No, no me atrevía a usar esa palabra. Una violación ocurre en la banca escondida de un parque poco iluminado, o a manos de un tipo que pone algo extraño en tu bebida, o en un callejón, rodeada de extraños, a gritos, a forcejeos.
Tus amigos no te violan.
¿Denunciarlo? ¿Con qué pruebas? Ni si quiera lo recuerdo todo.
Recuerdo tan sólo aquello de lo que se hubieran burlado en una denuncia. Me pude imaginar esperando incontables horas en el Ministerio Público, embestida por la indiferencia de un sistema judicial obsoleto, que de acuerdo a la Comisión Ejecutiva de Atención a Víctimas de México, tan sólo consigna al uno por ciento de los agresores sexuales en el país. Casi podía escuchar a los policías repetir ese discurso que seguro tienen ensayado, en el que yo, de algún modo u otro, era la culpable.
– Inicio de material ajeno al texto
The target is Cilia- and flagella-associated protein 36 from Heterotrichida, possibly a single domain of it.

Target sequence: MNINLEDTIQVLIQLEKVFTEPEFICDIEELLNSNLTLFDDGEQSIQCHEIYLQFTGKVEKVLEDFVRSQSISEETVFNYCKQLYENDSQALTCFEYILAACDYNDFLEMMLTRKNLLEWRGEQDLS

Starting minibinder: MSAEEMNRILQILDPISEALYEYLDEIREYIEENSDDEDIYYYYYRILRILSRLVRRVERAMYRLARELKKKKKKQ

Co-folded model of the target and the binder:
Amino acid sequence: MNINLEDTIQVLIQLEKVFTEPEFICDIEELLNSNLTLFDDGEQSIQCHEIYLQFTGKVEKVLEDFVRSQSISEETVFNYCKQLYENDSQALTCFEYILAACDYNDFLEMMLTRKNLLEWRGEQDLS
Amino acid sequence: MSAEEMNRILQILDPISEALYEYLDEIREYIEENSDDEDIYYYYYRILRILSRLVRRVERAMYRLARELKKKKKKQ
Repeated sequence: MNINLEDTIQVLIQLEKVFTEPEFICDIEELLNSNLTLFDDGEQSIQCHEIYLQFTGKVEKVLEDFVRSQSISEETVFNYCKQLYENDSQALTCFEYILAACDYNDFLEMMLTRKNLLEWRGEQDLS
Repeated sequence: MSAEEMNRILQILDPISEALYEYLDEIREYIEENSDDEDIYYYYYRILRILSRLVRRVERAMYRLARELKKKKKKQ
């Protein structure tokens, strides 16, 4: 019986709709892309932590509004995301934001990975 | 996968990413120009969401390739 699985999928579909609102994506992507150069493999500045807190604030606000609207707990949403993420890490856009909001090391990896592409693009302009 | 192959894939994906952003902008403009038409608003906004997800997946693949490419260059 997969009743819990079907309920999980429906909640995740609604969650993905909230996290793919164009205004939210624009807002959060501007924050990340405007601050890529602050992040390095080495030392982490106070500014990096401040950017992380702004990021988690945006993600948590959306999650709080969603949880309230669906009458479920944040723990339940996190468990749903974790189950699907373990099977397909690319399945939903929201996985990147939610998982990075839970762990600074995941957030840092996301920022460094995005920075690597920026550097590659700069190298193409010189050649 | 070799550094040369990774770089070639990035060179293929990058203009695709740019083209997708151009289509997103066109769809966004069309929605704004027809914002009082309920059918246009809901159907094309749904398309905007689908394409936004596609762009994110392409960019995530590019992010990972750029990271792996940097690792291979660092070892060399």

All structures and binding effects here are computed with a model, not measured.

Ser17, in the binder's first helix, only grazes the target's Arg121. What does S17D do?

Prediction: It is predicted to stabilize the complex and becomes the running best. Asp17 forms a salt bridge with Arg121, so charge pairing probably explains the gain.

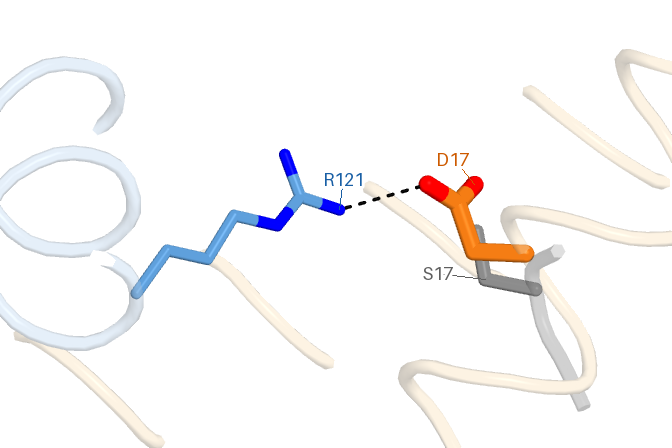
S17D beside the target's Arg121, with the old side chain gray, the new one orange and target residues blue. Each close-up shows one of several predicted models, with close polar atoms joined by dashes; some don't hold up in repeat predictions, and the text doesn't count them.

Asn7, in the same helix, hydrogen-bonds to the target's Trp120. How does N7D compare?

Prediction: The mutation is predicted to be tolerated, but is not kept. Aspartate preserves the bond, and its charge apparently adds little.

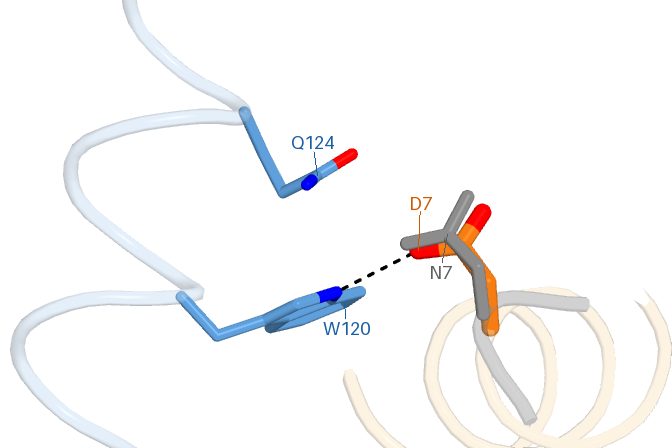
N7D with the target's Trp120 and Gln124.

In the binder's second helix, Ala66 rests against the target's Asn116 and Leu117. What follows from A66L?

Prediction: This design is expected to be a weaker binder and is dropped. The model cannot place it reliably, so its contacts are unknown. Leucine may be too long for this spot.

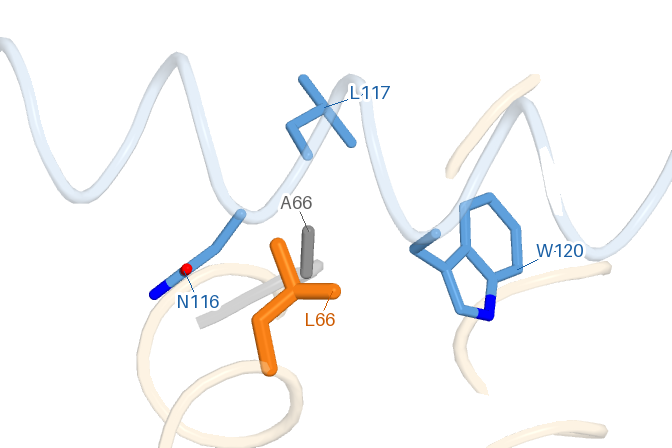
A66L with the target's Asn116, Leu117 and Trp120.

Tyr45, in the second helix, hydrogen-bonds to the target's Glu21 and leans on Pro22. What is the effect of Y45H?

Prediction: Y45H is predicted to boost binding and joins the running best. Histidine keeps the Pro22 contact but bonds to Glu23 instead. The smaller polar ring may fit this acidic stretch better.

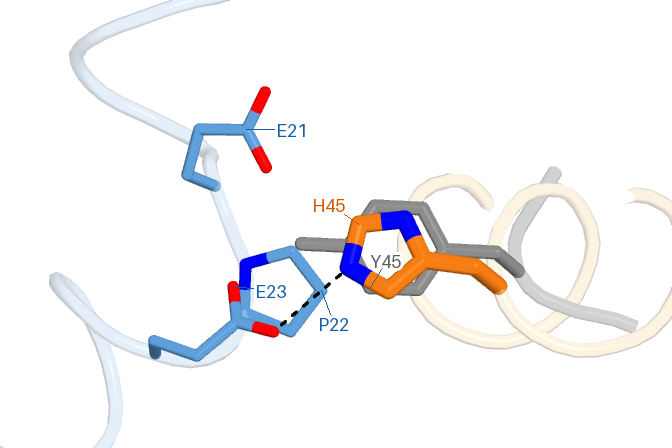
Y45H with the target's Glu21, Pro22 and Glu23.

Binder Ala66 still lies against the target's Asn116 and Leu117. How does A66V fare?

Me imaginé diciéndole a mi padre que habían violado a su hija, que me acompañara a levantar una denuncia. Nos imaginé denigrados, mi familia destrozada, no sólo por el dolor de saber que alguien a quien aman había sido ultrajado, sino por todo el tortuoso camino que habríamos tenido que cruzar. Ahí está el caso de Paula Sánchez, quien a sus quince años, fue tan brutalmente atacada y violada que los siete hombres que lo hicieron creyeron haberla abandonado muerta. Al denunciar, Paula y su madre fueron humilladas por la sicóloga, la médico forense y los burócratas del Ministerio Público.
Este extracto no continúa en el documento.